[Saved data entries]
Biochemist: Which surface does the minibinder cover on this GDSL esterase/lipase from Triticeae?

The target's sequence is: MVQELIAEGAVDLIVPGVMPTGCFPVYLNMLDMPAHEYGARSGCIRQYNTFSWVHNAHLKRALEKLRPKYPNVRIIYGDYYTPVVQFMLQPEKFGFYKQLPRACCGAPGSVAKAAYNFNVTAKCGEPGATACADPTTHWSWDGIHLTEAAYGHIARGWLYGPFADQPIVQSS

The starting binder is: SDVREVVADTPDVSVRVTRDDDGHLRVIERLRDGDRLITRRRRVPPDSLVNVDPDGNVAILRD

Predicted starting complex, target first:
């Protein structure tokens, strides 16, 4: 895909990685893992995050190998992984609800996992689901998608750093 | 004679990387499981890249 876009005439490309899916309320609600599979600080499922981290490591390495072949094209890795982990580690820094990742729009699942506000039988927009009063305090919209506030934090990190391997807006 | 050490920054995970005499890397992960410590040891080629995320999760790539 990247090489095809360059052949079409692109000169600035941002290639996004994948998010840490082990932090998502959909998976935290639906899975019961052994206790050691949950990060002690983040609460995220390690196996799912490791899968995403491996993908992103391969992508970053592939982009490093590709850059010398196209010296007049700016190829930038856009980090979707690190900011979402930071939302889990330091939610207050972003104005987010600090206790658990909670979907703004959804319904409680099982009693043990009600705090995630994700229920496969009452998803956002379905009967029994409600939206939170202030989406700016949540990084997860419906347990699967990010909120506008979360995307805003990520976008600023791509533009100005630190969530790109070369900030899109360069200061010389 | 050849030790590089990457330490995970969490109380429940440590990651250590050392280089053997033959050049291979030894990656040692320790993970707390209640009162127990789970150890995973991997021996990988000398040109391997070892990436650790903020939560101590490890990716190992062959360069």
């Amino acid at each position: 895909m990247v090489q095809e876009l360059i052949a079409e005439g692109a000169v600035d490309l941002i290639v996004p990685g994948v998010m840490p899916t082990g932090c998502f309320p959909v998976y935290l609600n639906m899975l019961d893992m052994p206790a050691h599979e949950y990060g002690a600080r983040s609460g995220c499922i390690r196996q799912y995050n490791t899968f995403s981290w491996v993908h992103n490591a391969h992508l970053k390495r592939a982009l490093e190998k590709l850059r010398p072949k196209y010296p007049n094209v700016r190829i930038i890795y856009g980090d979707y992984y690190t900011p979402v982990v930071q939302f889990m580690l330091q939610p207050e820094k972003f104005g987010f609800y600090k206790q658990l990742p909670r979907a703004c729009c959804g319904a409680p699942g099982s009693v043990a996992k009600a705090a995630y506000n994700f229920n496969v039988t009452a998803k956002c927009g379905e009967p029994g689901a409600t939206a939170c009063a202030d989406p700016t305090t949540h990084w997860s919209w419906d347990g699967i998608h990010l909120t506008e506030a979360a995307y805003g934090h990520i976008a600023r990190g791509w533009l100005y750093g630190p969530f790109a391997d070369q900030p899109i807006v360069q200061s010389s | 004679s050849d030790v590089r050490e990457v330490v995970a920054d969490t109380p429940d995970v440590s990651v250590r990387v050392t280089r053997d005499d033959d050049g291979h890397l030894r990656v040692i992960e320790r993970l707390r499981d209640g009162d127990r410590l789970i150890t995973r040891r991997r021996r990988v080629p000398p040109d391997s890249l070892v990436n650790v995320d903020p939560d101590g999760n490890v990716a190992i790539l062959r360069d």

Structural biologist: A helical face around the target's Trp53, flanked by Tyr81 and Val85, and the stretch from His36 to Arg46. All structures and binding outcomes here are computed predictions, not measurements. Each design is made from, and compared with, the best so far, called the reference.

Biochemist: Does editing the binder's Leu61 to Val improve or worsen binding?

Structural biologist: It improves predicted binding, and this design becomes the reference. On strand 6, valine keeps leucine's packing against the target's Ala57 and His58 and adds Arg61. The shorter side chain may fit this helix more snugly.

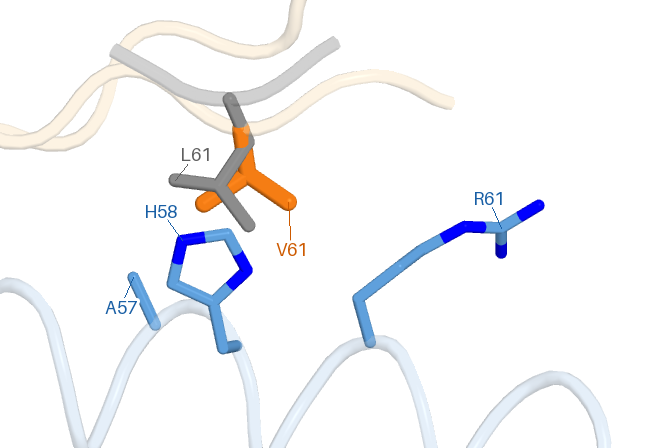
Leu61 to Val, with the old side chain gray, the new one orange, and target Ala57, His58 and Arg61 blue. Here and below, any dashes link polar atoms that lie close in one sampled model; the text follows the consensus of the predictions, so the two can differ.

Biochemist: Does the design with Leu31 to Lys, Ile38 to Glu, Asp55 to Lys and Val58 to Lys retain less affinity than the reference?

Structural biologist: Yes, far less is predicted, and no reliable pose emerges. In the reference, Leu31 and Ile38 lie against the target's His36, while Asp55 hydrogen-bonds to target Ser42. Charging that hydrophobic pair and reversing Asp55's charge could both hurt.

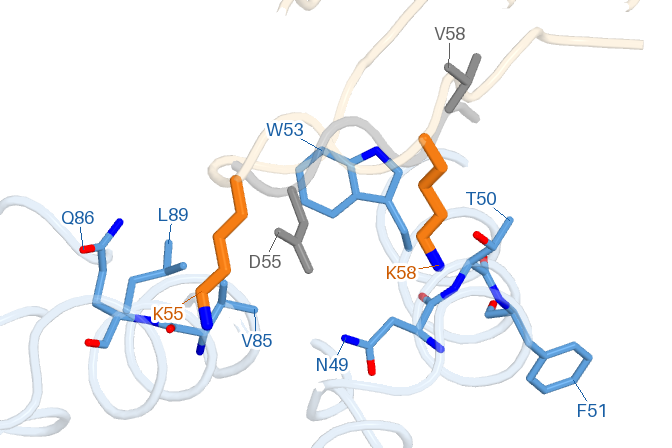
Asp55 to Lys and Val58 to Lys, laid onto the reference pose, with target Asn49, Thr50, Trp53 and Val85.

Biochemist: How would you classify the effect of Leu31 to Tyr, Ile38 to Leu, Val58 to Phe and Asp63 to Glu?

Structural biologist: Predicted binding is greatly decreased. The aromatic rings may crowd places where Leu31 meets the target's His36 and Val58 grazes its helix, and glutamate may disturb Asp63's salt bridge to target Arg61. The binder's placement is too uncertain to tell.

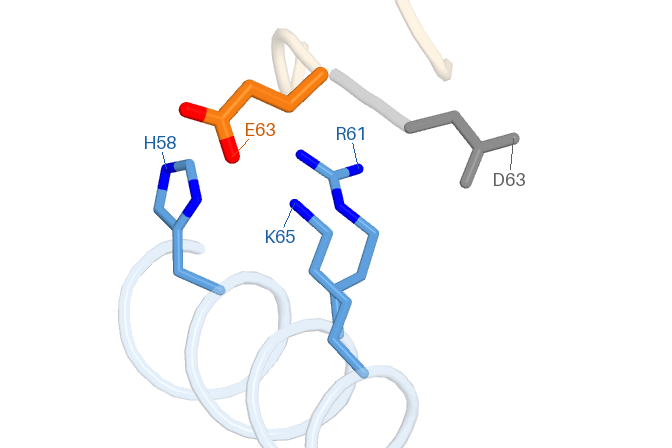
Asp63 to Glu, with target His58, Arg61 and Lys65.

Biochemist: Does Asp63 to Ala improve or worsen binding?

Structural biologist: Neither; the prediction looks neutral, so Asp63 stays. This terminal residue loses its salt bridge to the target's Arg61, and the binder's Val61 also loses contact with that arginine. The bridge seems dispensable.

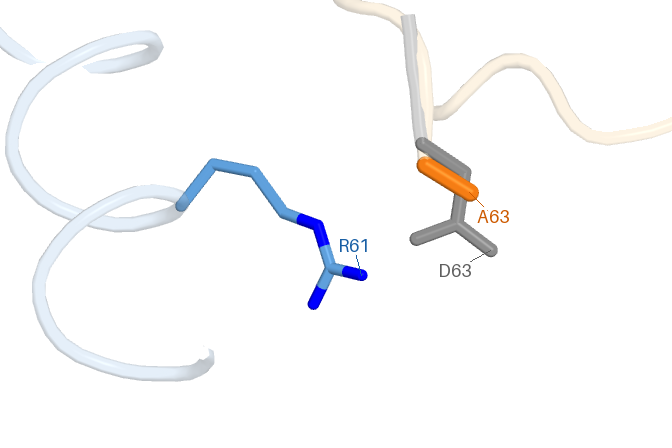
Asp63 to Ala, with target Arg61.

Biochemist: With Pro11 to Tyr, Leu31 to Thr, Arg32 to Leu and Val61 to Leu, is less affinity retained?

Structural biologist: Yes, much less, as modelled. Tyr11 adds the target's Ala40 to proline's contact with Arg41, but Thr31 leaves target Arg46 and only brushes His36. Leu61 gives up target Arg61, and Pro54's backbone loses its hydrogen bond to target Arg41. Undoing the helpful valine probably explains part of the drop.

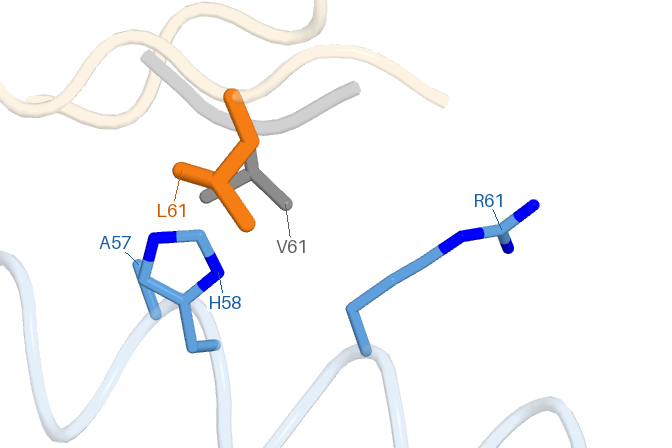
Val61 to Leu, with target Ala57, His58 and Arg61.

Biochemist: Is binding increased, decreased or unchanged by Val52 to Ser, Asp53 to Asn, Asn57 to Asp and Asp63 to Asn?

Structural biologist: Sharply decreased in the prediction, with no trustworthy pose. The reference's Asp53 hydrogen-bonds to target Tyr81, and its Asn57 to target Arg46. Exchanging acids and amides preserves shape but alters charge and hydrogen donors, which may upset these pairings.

Exercise aim:
Find the word "loses" in the data and show each line that holds it.

Response:
Structural biologist: Neither; the prediction looks neutral, so Asp63 stays. This terminal residue loses its salt bridge to the target's Arg61, and the binder's Val61 also loses contact with that arginine. The bridge seems dispensable.
Structural biologist: Yes, much less, as modelled. Tyr11 adds the target's Ala40 to proline's contact with Arg41, but Thr31 leaves target Arg46 and only brushes His36. Leu61 gives up target Arg61, and Pro54's backbone loses its hydrogen bond to target Arg41. Undoing the helpful valine probably explains part of the drop.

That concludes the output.